6. The method according to any one of claims 1 to 3, characterized in that, based on the positioning data measured by the detection node of the first or second positioning, the first or second positioning of the target is determined. The second positioning position includes:

By performing a decorrelation operation on the positioning data measured by the detection node for the first or second positioning, and then performing signal reconstruction, the first or second positioning position of the target is determined.

7. The method according to any one of claims 1 to 3, characterized in that the detection node for determining the first positioning includes:

The detection node for the first positioning is determined in a randomly selected or predetermined manner.

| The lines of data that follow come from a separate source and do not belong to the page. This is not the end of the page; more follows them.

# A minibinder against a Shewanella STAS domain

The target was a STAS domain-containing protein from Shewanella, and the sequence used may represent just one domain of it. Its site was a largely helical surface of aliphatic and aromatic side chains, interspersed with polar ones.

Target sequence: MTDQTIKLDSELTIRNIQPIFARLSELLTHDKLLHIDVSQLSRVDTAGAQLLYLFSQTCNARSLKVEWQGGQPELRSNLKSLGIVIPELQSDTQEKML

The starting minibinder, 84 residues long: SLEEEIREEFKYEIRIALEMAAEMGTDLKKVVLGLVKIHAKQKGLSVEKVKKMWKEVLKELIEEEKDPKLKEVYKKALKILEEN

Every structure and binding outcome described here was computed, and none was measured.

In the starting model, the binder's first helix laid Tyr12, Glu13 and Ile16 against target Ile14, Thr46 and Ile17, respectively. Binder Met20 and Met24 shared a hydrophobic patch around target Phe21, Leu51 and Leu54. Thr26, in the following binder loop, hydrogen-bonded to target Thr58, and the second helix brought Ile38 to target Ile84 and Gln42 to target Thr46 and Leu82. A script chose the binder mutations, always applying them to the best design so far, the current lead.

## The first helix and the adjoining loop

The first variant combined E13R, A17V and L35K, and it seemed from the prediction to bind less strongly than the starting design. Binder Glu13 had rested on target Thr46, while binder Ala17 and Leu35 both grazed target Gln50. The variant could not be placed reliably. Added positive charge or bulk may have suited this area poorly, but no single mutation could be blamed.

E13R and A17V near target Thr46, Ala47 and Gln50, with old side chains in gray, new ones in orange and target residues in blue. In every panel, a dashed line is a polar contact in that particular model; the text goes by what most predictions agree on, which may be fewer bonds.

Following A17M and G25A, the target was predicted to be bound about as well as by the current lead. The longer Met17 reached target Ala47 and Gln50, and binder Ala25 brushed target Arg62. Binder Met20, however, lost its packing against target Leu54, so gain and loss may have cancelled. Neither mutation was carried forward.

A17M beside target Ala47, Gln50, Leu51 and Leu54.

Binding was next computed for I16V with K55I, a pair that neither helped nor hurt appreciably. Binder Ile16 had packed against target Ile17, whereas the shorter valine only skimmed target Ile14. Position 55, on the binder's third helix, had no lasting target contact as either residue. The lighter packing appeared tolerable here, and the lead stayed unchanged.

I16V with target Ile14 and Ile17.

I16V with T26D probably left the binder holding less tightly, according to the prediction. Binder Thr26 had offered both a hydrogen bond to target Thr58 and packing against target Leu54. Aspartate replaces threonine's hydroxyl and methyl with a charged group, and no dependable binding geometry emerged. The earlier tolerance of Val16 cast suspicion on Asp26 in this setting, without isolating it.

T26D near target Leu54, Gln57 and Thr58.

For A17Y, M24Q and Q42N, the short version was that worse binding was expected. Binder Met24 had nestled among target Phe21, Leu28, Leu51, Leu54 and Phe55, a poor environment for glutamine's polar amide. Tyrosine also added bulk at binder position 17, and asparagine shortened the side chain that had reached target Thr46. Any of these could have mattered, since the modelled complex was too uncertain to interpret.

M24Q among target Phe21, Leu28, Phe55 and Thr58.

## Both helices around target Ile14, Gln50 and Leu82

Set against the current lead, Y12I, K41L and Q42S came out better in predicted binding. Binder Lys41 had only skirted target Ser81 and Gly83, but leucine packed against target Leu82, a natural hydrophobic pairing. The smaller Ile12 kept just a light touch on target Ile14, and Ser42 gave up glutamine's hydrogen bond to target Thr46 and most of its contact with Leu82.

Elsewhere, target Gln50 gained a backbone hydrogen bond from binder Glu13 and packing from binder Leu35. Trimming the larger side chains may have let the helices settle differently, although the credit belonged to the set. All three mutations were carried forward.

8. A device for locating a target, characterized by including:

The first determination module is used to determine the detection node for the first positioning;

The first processing module is configured to determine the first positioning position of the target based on the positioning data measured by the detection node of the first positioning determined by the first determination module;

The second determination module is used to determine the detection node of the first positioning according to the first positioning position of the target, which is a positive integer and greater than or equal to 2;

The second processing module is configured to determine the first positioning position of the target based on the positioning data measured by the detection node of the first positioning determined by the second determination module;

The third processing module is configured to determine the final position of the target based on the second positioning position of the target determined by the second processing module.

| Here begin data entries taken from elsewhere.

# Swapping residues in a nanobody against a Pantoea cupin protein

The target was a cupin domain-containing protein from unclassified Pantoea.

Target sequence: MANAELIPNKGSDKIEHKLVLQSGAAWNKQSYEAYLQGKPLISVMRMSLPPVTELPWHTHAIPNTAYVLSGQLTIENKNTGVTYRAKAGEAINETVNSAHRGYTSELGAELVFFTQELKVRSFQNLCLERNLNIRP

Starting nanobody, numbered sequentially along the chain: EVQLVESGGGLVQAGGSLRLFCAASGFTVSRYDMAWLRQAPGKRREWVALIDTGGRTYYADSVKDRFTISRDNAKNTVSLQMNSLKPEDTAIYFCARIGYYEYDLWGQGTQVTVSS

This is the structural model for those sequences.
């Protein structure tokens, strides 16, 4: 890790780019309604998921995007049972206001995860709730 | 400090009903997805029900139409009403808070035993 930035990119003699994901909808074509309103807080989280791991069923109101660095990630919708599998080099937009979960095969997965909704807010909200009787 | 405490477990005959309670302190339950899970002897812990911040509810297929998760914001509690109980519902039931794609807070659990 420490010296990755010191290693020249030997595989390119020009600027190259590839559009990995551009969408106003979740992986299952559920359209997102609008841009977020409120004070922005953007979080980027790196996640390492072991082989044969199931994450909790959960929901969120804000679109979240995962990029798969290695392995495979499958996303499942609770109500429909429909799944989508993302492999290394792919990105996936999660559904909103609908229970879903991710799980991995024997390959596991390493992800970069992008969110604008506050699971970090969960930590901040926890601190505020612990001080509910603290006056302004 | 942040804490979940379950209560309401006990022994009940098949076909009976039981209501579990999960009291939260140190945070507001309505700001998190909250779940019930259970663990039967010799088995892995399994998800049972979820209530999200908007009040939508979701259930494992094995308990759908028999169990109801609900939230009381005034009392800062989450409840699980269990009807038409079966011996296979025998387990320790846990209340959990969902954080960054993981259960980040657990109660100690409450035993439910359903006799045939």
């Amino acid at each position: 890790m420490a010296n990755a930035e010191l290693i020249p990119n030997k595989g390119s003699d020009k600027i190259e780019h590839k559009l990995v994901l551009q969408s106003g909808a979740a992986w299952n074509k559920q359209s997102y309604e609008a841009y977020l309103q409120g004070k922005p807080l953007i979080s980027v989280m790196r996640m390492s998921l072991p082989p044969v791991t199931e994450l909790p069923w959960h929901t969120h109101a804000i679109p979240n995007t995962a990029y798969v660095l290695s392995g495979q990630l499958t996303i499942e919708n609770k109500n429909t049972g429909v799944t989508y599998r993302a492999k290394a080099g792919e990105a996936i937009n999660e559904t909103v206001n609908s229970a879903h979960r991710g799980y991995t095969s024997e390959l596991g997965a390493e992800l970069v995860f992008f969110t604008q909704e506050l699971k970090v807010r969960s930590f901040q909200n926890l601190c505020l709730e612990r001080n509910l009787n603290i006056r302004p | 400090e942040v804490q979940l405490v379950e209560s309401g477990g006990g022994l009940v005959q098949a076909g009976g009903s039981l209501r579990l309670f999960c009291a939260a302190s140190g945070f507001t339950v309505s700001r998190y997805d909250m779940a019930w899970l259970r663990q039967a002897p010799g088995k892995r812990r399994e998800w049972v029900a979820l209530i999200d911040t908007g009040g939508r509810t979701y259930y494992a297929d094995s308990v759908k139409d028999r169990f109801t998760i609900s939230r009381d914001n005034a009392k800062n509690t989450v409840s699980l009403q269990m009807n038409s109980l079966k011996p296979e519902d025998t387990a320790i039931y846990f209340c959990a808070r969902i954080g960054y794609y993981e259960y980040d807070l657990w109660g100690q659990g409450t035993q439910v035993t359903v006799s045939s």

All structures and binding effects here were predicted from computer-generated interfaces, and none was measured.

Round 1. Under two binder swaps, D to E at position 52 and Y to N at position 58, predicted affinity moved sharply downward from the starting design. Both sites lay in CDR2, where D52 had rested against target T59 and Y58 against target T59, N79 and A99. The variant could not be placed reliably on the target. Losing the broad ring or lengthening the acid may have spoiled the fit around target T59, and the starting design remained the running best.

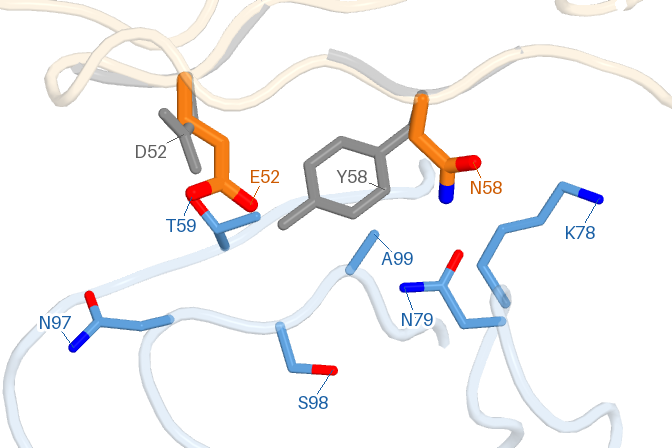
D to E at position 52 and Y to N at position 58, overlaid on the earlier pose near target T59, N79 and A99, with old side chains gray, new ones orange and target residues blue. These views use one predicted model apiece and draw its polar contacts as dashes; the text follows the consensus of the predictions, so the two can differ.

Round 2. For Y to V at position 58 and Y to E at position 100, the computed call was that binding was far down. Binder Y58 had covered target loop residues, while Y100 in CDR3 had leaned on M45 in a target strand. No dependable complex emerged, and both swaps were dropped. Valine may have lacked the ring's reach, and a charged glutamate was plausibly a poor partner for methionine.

9. The device according to claim 8, wherein the third processing module is specifically configured to: if the difference between the target's positioning position and the k-lth positioning position of the target does not exceed an error threshold, Then the target's k-th positioning position is determined as the target's final position, and if the difference between the k-th positioning position of the target and the k-lth positioning position of the target exceeds the error threshold, then according to the determine the final position of the target.

10. The device according to claim 8, wherein the third processing module is specifically configured to determine the first positioning position of the target as the final position of the target.

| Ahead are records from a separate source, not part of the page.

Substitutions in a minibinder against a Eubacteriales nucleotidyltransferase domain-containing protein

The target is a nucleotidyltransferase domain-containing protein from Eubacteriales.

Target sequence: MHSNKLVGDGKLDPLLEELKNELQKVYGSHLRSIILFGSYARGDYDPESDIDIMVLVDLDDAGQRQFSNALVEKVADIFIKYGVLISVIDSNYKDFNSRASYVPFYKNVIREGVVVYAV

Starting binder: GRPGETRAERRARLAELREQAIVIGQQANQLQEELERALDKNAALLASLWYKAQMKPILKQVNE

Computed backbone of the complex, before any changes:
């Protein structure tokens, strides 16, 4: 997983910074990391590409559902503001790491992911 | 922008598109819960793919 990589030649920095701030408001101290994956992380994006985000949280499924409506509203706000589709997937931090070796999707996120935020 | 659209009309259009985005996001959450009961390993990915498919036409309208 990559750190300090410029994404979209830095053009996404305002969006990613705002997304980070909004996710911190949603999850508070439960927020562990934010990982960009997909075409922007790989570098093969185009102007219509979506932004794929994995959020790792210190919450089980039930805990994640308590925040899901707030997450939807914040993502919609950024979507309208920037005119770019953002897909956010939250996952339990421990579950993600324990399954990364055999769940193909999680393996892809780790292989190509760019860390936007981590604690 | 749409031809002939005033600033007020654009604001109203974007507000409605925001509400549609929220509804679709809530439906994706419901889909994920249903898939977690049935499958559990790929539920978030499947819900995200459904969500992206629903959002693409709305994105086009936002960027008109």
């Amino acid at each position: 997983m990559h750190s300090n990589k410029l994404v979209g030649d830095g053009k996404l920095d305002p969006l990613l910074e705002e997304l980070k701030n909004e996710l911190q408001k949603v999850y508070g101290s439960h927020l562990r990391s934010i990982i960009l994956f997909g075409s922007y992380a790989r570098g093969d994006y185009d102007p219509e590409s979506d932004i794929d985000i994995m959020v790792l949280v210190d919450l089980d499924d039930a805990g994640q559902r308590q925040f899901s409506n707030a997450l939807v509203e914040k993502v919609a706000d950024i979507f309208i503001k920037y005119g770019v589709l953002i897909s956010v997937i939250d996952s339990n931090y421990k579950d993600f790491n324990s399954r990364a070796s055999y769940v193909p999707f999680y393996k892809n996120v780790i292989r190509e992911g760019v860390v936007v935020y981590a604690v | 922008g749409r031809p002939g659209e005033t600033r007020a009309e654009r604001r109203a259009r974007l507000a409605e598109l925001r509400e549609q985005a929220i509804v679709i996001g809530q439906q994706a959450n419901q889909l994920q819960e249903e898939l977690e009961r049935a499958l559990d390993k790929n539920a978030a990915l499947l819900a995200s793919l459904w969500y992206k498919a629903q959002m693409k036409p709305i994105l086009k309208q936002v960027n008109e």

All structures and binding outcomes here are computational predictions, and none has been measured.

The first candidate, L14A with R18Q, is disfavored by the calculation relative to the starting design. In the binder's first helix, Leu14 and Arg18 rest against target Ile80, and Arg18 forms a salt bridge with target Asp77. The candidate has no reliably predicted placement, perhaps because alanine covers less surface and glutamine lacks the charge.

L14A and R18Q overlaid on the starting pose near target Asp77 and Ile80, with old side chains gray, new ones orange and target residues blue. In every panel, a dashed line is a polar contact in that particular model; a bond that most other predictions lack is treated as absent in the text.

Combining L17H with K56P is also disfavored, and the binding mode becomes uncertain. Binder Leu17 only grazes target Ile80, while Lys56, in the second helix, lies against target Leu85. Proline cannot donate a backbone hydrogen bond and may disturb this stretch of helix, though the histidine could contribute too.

11. The device according to any one of claims 8 to 10, characterized in that the second determination module includes:

A first determination unit, configured to determine a new detection node for the k-th positioning based on the target's k-th positioning position, where the distance between the new detection node and the kl-th positioning position of the target is The distance is within the predetermined range;

The second determination unit is used to determine the newly added detection node as the detection node positioned for the first time; or

The third determination unit is configured to determine at least one detection node among the detection nodes positioned for the k-1th time and the newly added detection node as the detection node positioned for the k-1th time.

12. The device according to claim 11, characterized in that the third determining unit includes:

The determination subunit is used to determine the detection node positioned for the k-ith time and the newly added detection node as the detection node positioned for the k-ith time.

13. The device according to any one of claims 8 to 10, wherein the first processing module is specifically configured to perform a decorrelation operation on the positioning data measured by the detection node of the first positioning, Then perform signal reconstruction to determine the first positioning position of the target;

The second processing module is specifically configured to perform a decorrelation operation on the positioning data measured by the detection node for the first positioning, and then perform signal reconstruction to determine the first positioning position of the target.

14. The device according to any one of claims 8 to 10, characterized in that the first determination module is specifically configured to determine the detection node for the first positioning in a randomly selected or predetermined manner.